▶ Task inputs:

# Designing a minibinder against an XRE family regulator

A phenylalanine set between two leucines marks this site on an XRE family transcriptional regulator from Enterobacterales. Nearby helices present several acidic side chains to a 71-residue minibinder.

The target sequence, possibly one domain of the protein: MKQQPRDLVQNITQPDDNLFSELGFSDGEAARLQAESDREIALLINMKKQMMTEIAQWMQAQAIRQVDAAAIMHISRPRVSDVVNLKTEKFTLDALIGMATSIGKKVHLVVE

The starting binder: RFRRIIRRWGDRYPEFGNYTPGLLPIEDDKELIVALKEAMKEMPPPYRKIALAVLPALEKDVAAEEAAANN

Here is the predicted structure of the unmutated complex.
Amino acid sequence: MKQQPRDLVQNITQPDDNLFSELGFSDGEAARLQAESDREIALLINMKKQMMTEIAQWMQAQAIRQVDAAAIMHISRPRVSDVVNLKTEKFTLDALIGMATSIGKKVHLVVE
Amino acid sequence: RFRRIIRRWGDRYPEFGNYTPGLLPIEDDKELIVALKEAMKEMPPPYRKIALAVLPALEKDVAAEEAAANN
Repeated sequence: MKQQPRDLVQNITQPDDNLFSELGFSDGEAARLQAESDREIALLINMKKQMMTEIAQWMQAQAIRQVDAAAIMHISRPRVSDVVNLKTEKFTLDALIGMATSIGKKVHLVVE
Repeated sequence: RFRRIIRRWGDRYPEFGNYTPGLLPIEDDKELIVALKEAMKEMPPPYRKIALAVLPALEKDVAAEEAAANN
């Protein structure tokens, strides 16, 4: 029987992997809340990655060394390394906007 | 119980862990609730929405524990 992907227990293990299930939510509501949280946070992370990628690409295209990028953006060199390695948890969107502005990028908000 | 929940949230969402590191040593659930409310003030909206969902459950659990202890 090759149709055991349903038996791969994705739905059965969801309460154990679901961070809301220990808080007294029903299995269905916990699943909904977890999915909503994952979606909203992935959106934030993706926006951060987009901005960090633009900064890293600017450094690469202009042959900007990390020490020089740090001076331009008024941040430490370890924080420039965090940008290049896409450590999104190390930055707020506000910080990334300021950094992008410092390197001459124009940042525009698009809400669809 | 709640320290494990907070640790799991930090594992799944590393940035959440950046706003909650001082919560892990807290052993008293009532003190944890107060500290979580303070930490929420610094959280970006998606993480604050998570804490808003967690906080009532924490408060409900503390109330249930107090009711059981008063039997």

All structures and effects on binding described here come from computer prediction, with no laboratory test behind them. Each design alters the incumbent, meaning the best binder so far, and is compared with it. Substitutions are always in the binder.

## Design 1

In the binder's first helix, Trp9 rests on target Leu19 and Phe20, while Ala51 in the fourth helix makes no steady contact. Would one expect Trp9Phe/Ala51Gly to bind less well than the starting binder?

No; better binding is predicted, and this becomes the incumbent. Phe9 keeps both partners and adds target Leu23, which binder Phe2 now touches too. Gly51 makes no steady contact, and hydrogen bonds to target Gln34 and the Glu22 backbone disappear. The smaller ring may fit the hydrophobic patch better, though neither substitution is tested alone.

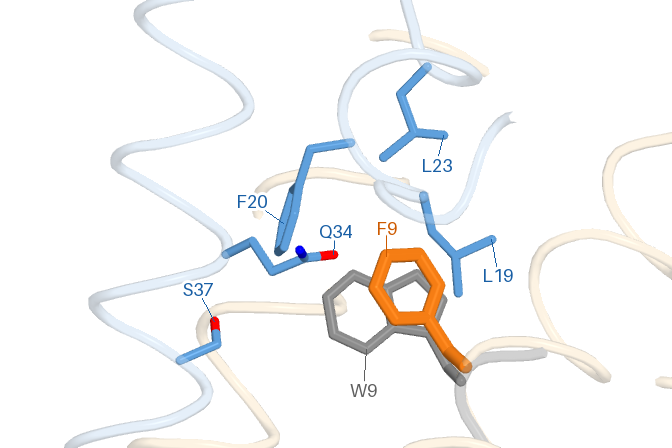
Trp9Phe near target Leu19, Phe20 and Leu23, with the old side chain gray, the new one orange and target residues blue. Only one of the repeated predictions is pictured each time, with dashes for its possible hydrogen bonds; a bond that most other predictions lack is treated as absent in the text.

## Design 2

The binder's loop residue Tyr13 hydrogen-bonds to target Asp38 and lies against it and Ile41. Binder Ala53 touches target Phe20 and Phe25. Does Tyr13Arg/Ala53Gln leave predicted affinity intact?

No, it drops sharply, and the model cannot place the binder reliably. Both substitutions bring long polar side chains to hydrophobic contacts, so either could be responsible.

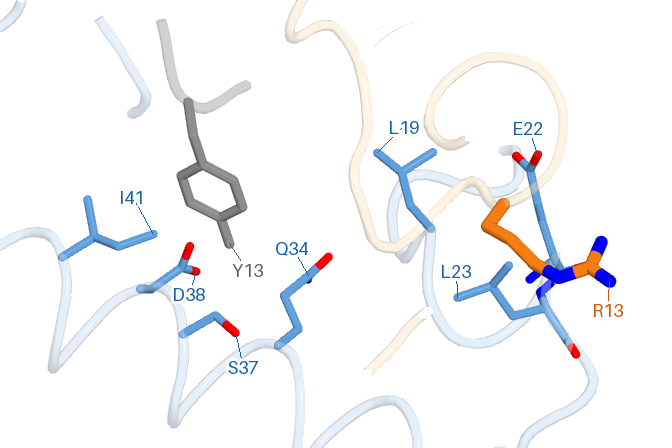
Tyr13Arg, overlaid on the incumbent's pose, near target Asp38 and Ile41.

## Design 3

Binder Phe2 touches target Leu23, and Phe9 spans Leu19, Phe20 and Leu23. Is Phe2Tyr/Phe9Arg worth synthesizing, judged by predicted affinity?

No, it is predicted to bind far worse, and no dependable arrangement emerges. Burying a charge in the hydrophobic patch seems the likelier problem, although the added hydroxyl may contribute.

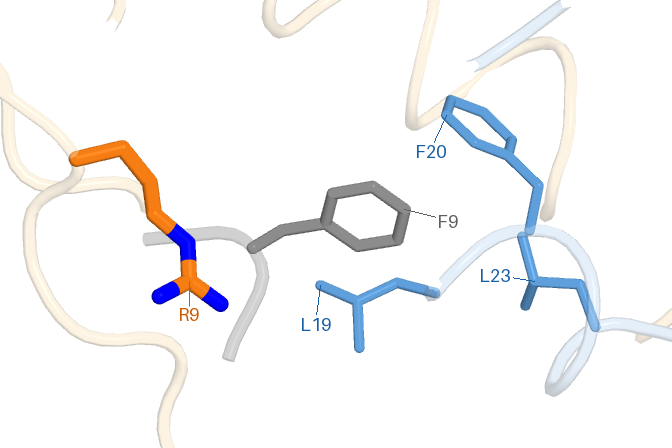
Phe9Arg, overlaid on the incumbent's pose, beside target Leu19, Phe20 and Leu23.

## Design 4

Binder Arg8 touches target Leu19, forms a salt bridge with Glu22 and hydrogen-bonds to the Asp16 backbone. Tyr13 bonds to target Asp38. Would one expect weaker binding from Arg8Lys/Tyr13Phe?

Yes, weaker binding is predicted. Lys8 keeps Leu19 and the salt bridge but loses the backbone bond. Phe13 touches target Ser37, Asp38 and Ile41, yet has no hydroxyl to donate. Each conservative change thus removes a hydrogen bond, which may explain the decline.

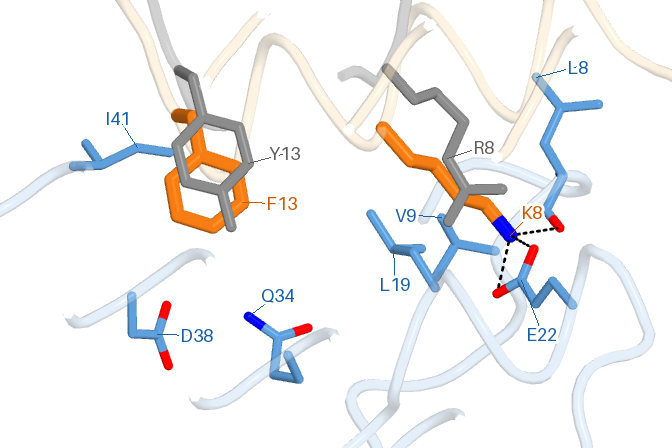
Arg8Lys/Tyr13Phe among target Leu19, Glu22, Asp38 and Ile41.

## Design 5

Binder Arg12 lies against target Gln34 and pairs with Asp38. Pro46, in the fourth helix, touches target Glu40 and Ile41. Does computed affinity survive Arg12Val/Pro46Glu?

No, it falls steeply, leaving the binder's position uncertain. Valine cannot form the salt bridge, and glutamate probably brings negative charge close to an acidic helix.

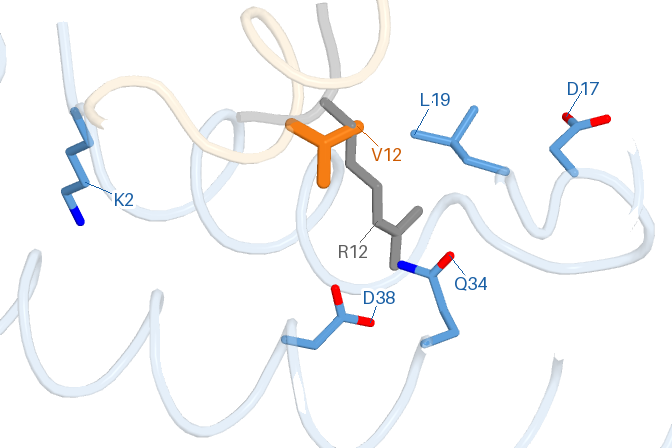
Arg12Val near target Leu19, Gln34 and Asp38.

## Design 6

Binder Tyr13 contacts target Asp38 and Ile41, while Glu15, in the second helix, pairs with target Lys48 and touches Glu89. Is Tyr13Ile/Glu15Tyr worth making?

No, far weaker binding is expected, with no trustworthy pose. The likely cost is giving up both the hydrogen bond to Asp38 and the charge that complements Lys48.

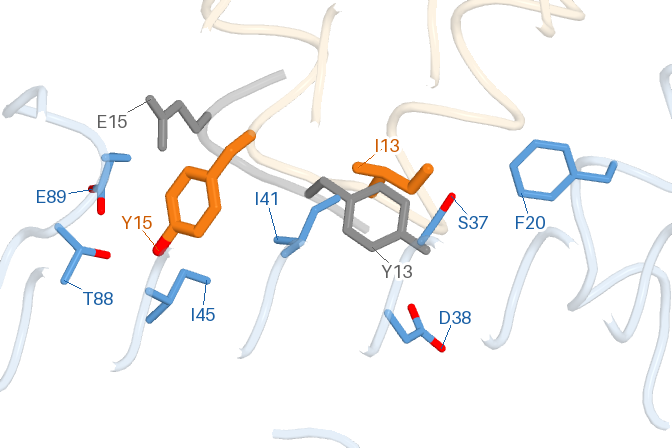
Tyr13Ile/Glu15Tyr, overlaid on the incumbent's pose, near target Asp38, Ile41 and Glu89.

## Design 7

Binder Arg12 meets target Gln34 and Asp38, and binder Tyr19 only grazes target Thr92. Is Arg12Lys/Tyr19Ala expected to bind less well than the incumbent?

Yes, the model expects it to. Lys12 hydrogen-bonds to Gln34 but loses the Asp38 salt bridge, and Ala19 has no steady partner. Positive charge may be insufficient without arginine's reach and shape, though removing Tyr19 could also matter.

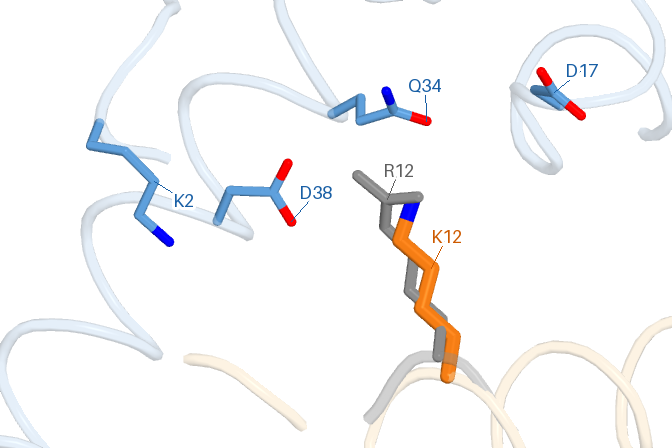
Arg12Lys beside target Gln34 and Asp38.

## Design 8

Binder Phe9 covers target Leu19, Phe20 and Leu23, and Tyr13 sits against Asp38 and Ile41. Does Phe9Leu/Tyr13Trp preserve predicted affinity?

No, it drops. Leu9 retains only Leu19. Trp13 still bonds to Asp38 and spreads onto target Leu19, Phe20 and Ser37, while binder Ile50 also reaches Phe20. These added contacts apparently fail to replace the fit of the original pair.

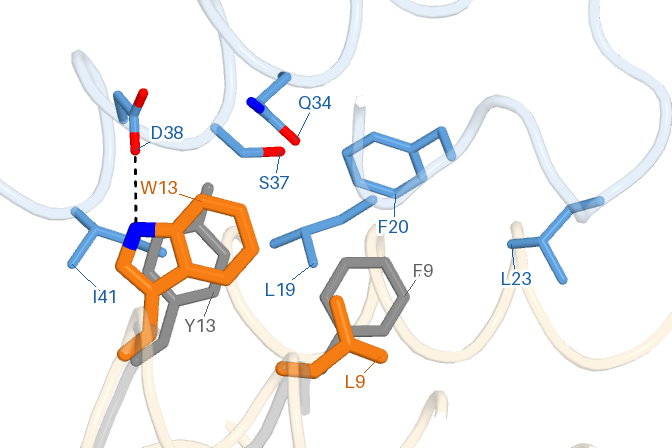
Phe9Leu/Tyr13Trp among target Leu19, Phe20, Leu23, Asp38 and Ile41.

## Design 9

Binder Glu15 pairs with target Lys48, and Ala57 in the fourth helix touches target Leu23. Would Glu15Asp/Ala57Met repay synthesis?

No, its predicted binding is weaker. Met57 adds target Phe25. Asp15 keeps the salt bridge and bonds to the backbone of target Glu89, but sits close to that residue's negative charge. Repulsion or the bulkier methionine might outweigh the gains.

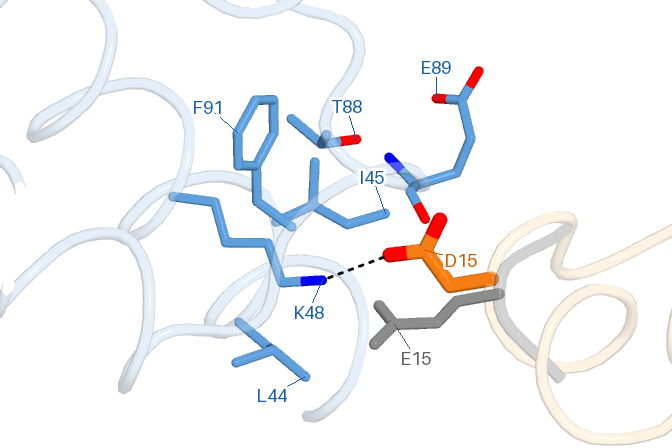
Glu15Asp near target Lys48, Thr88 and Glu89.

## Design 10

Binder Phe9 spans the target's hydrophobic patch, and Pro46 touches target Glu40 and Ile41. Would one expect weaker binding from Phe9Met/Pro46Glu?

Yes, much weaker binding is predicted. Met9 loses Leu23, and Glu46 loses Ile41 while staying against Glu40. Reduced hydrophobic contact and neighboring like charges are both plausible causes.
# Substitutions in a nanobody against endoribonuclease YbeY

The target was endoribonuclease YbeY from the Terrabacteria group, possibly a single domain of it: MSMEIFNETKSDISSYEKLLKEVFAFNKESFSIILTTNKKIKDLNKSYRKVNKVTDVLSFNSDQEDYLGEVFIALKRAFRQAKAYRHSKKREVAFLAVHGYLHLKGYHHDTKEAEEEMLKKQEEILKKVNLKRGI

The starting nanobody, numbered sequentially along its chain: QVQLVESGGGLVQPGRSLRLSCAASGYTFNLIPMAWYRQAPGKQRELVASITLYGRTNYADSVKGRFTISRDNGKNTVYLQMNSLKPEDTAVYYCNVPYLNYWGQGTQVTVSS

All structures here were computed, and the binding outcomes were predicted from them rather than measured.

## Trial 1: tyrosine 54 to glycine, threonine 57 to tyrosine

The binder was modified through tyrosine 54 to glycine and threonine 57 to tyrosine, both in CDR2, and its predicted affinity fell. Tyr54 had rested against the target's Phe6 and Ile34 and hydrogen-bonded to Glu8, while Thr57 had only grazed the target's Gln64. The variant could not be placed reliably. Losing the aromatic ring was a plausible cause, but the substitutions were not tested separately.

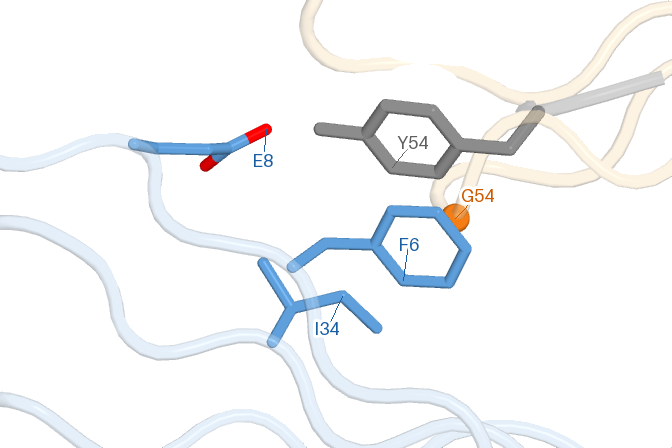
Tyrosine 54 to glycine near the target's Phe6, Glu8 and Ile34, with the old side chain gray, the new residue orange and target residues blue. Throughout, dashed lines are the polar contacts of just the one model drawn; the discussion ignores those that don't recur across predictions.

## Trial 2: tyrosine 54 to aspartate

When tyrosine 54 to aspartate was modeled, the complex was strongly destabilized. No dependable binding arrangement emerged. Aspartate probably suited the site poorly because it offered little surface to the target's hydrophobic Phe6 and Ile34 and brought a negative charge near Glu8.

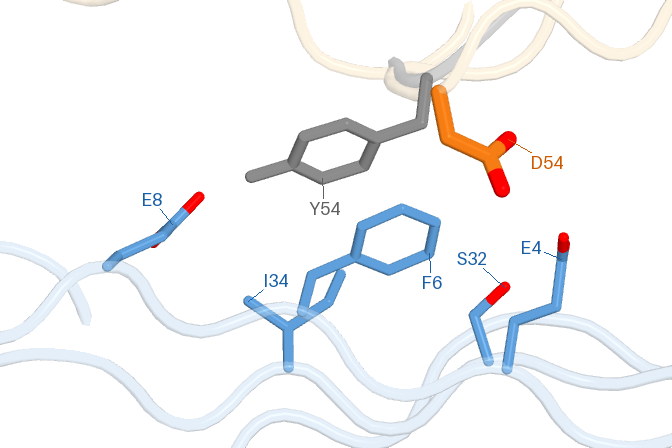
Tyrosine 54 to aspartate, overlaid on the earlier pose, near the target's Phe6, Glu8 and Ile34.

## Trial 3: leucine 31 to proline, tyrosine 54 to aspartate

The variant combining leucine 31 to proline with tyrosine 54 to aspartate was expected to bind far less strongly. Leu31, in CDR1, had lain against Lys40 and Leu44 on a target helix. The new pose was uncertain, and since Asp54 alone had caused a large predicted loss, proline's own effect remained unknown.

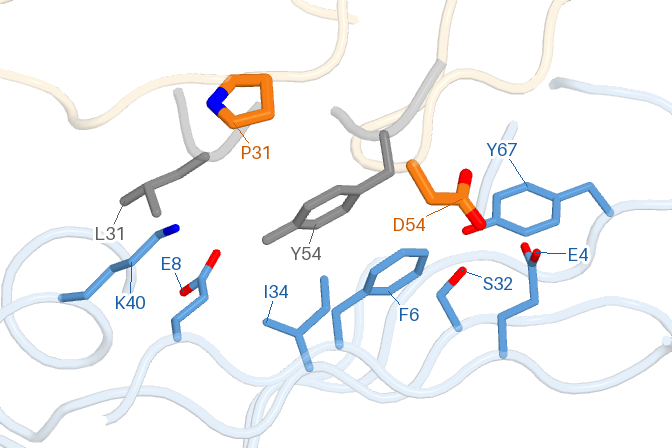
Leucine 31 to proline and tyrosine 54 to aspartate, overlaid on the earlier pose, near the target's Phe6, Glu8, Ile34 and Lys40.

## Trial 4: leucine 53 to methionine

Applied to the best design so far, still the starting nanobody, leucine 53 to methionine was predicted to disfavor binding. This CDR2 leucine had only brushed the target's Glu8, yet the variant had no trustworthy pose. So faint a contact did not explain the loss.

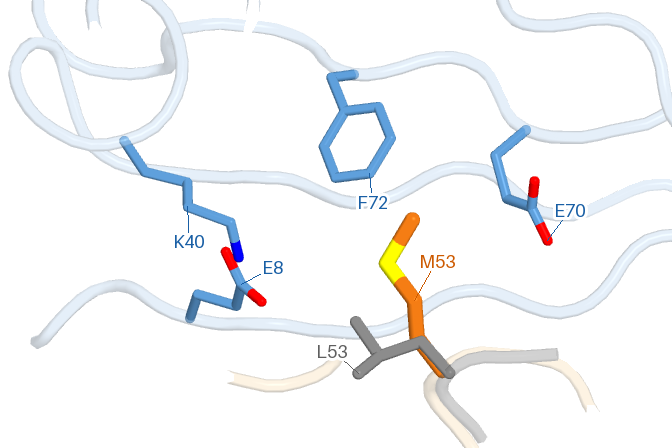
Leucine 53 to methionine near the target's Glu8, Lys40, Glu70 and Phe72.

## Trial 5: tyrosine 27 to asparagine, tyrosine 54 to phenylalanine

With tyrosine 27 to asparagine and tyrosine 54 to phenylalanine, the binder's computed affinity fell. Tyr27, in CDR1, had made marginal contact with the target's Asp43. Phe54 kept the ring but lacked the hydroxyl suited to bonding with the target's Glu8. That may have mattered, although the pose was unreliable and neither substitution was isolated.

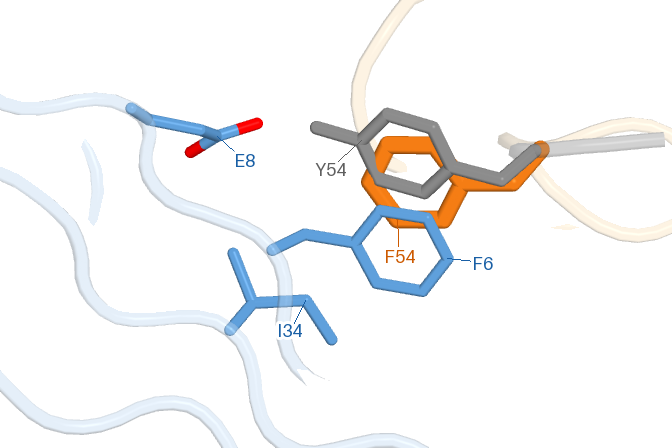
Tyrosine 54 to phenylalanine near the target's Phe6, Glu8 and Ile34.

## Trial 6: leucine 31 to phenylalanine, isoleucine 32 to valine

▶ Activity: Looking over the entries above, how many lines contain the string "less"? State the number and nothing else.

▶ Solution to this task: 3